Leon und die Aubergine

„Hat mir keiner gesagt, dass das ne Aubergine ist! Woher soll ich das wissen?“, fragt Leon, dessen Mutter gerade neu in unser Haus gezogen ist und im Hof mit einer Grillparty ihren Einstand feiert. Leon ist fünfzehn, geht in die achte Klasse und hat- Logo- schon ne Freundin. In seinem Zimmer hängen, wie bei jedem zweiten Teeni, Poster von Stars, der er gut findet, obwohl Leon sagt, dass sie nicht aus diesem Grund dort hängen, sondern weil „die Bräute einfach geil“ aussehen. Über dem Bett ein Bild von Britney Spears in knappen Höschen, über seinem Schreibtisch ein kleines, fast intimes von Dita von Teese, sodass man auf den ersten Blick meinen würde, es könnte seine Freundin sein.
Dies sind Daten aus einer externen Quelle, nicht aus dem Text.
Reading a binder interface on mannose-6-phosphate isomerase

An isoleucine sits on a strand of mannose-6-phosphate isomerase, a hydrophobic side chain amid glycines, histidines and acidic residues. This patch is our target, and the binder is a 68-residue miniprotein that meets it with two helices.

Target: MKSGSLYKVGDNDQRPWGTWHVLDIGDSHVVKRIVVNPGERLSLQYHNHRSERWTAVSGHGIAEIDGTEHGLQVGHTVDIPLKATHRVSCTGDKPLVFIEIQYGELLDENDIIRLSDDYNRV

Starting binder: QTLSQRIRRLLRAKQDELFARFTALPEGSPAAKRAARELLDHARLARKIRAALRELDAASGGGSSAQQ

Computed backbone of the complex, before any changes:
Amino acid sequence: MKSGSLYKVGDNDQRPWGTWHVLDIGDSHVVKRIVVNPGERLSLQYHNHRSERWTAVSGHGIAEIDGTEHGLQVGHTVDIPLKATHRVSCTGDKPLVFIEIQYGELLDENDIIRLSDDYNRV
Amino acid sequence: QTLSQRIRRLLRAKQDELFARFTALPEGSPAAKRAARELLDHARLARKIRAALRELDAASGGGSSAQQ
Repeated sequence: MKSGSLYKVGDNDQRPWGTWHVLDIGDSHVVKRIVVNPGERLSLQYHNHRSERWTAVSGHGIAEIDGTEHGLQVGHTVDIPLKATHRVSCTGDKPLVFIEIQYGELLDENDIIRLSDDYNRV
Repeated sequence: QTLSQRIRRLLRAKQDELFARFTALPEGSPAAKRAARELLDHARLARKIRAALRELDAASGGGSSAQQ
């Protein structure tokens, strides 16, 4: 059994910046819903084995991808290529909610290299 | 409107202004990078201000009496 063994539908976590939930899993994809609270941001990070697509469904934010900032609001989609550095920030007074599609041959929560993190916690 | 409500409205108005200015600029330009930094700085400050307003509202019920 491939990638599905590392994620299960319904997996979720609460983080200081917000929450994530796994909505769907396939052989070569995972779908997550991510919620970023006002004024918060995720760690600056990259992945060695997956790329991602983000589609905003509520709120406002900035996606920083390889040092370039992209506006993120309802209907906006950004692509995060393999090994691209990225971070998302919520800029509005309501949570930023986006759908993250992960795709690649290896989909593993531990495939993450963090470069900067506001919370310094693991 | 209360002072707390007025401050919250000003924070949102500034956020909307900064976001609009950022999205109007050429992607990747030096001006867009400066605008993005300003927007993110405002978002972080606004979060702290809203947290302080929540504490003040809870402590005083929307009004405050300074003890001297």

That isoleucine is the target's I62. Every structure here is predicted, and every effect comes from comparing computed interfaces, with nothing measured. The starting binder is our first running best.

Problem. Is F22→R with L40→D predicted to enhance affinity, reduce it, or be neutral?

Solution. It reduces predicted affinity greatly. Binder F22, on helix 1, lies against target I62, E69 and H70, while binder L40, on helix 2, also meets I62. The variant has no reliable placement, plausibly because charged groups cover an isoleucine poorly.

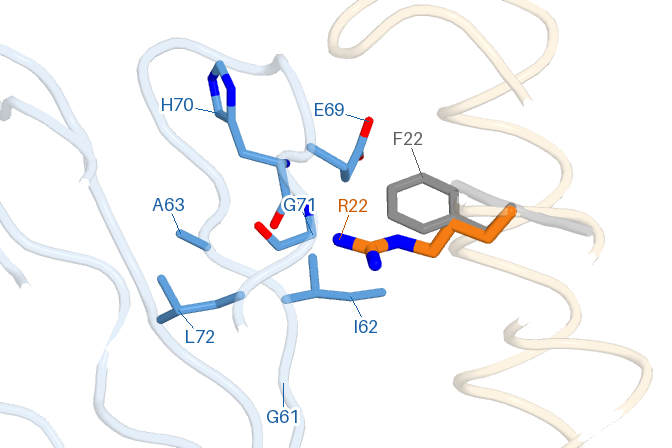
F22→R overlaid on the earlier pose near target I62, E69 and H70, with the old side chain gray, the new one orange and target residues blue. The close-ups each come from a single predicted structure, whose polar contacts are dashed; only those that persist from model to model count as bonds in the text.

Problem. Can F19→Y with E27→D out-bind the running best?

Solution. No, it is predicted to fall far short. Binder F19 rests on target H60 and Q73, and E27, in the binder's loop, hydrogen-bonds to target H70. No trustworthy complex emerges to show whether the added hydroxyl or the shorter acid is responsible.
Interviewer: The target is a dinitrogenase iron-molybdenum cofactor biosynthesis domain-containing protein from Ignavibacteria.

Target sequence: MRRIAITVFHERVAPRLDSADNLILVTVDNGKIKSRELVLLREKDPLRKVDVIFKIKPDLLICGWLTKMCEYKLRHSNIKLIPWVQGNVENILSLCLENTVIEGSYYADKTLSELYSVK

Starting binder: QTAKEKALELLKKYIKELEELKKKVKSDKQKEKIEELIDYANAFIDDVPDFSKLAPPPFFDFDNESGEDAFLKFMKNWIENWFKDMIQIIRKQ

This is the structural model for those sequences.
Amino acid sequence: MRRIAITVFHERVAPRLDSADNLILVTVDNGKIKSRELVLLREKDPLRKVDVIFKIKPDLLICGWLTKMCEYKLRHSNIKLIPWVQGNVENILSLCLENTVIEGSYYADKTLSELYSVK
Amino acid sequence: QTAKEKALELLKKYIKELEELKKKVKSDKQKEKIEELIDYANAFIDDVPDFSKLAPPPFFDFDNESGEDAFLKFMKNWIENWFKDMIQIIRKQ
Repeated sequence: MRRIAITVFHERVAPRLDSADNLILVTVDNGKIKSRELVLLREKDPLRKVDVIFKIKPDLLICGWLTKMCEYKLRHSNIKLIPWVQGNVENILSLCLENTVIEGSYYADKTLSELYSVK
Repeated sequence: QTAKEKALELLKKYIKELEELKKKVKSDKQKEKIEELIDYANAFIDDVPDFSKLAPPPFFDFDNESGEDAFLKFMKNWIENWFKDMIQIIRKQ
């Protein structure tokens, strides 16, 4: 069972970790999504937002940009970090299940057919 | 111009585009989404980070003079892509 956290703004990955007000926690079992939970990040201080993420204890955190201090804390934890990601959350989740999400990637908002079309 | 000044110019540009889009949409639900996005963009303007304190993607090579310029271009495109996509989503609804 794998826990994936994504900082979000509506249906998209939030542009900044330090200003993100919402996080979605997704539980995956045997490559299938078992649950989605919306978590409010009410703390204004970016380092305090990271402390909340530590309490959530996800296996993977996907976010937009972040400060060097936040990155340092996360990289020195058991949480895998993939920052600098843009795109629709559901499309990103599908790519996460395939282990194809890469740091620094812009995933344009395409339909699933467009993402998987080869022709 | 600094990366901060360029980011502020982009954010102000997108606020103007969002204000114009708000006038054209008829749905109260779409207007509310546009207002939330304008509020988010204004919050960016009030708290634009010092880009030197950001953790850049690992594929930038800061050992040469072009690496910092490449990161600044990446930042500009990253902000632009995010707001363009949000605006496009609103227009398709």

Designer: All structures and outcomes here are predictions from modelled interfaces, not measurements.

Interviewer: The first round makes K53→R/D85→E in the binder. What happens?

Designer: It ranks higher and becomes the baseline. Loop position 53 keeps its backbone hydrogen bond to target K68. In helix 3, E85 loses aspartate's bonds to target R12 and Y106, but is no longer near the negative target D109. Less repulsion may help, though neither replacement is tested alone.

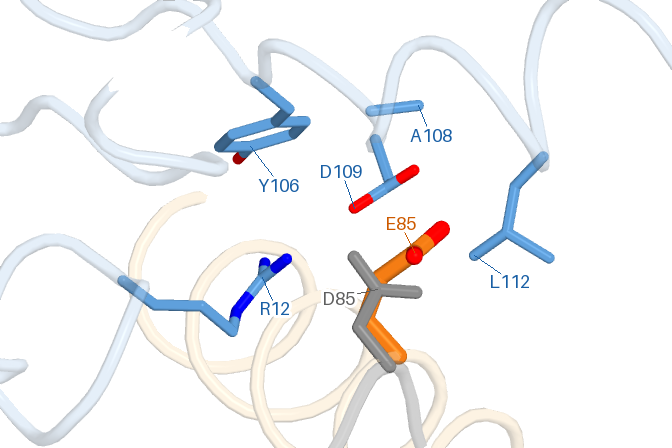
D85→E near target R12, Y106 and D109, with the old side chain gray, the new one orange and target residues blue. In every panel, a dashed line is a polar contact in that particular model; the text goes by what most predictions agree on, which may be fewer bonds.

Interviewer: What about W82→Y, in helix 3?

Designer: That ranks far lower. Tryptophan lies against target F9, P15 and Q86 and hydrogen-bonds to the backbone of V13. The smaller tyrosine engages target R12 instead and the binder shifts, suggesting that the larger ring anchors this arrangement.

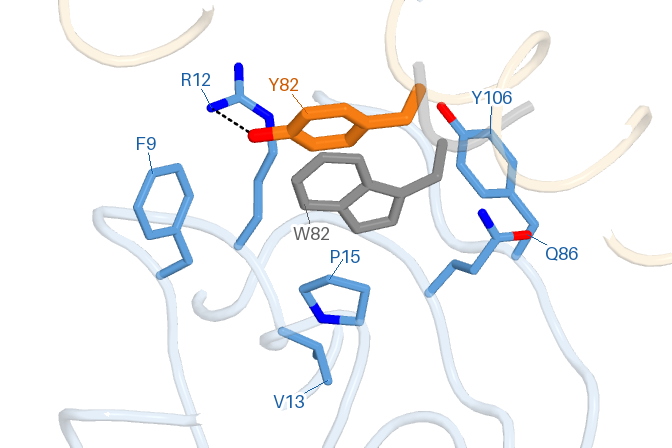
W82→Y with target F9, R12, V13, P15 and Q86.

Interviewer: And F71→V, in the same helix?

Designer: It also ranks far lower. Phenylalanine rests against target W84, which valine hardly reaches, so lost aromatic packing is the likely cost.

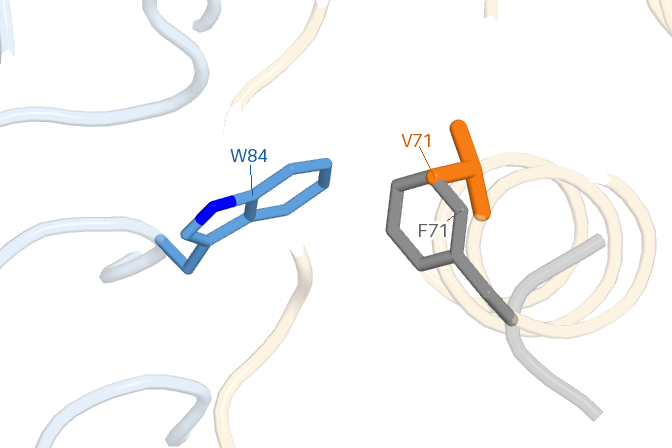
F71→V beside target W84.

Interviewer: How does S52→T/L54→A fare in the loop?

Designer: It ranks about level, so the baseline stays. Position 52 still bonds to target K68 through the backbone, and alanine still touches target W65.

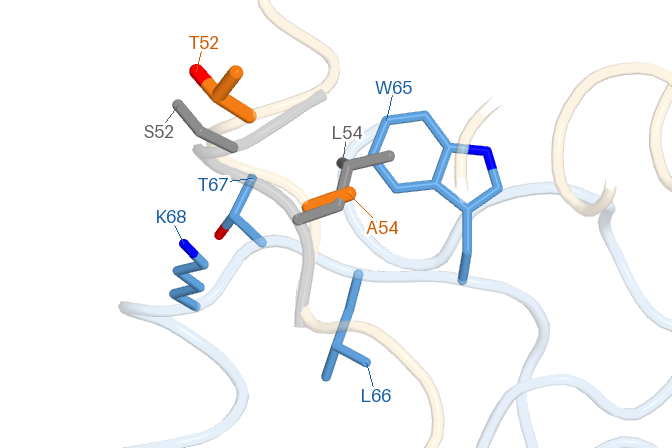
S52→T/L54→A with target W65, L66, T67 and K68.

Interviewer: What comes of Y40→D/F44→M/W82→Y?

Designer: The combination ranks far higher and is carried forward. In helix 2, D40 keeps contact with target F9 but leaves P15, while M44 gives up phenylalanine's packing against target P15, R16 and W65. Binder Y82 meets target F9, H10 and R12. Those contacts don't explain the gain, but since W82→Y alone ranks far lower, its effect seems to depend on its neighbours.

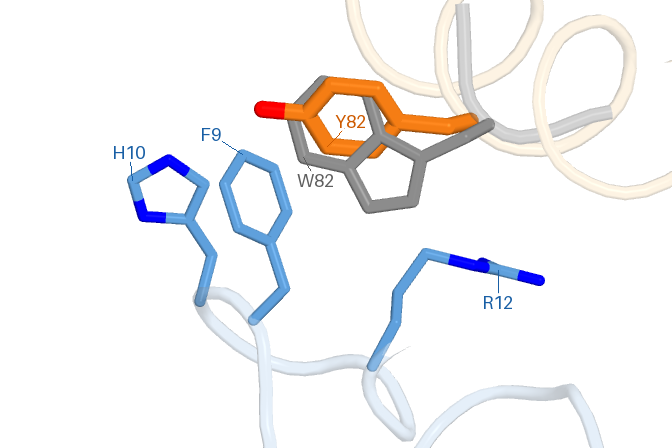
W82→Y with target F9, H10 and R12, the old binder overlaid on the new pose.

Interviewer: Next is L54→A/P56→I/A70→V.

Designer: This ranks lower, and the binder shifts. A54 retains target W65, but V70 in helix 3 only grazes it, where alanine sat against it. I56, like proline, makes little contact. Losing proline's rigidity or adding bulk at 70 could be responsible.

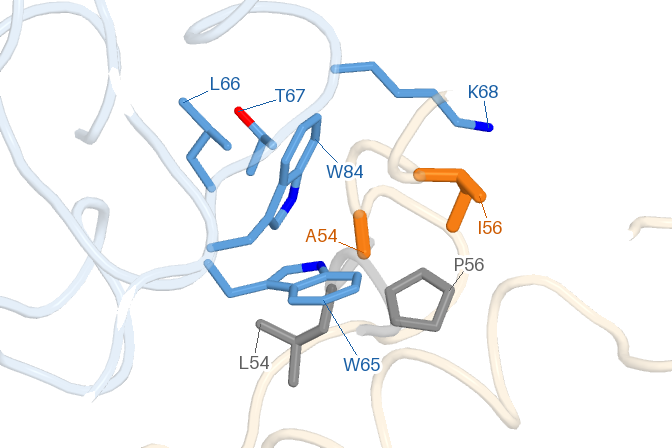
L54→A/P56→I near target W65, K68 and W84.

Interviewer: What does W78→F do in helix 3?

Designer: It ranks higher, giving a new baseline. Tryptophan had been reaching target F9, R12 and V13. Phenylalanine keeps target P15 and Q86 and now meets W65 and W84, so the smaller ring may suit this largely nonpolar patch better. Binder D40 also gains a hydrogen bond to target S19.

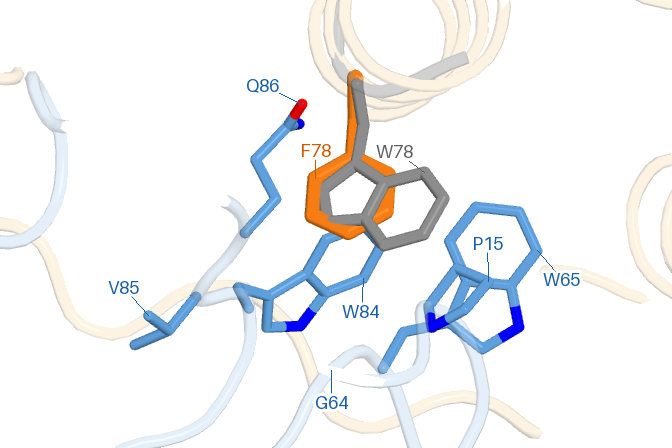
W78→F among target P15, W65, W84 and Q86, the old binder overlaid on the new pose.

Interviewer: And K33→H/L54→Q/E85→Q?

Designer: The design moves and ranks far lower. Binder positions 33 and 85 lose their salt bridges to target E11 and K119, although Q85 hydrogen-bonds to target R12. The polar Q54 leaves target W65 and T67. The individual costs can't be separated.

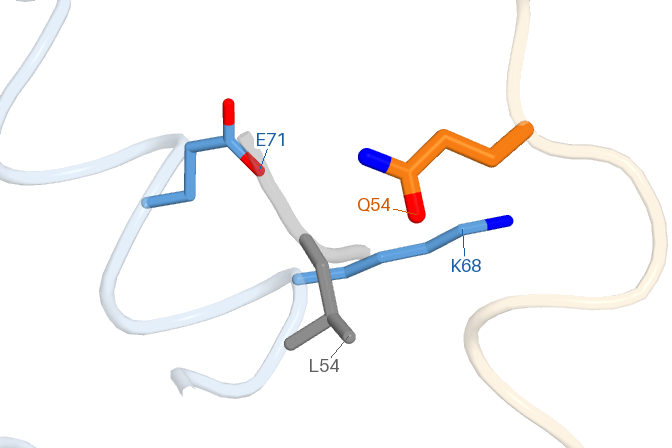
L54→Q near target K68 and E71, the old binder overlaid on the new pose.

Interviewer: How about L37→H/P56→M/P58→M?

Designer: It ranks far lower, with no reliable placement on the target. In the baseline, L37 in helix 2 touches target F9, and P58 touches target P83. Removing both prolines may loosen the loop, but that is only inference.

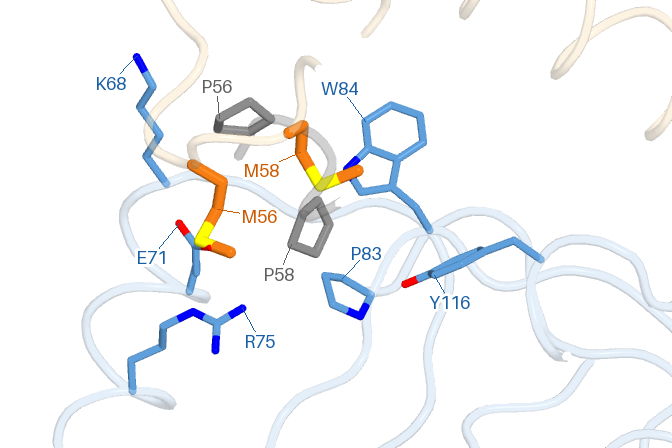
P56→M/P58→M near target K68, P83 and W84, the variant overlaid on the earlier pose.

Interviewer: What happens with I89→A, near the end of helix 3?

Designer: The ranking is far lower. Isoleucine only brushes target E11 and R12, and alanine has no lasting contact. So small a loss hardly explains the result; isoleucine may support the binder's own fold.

Zurück zur Grillparty. Leon kennt keine Auberginen. Was ja erstmal nicht weiter tragisch ist, denn damals bei uns in der Zone wussten viele auch nicht, was eine Aubergine ist, geschweige denn, wie eine aussieht. Wir Ossis haben uns auch am Kopf gekratzt, als wir das erste Mal Litschis essen sollten. Auf dem Beistelltisch, neben dem Grill, liegen diverse Gemüsesorten, ich beginne, Leon ein bisschen abzufragen. „Mais, das ist Mais, Mann, weiß doch jeder!“, sagt er. Und das, was ist das? „Gurke, Mann, das ist Gurke!“ Nee, Leon, das ist nicht Gurke! „Das ist auf jeden Fall Gurke, Alter, was soll das sonst sein? Ich kenn’ doch Gurke!“ Zucchini, sage ich, aber Leon meint, dass er so ein komisches Wort noch nie gehört hat. In den Achtzigern gab es im Spreewald und bei uns im Kindergarten, manchmal Kürbiskompott, das kein Kind mochte. Leon kennt Kürbisse nur von Michael Meyers. Als ich ihn nach den Broccolis im Salat fragen will, hat er „die Schnauze voll“ und holt sich „erstmal’n Bier“. Oh! Aber Erdbeeren und Blaubeeren und „son Zeug“ kennt er, hat er gesagt.  Dafür eine Handvoll Rot.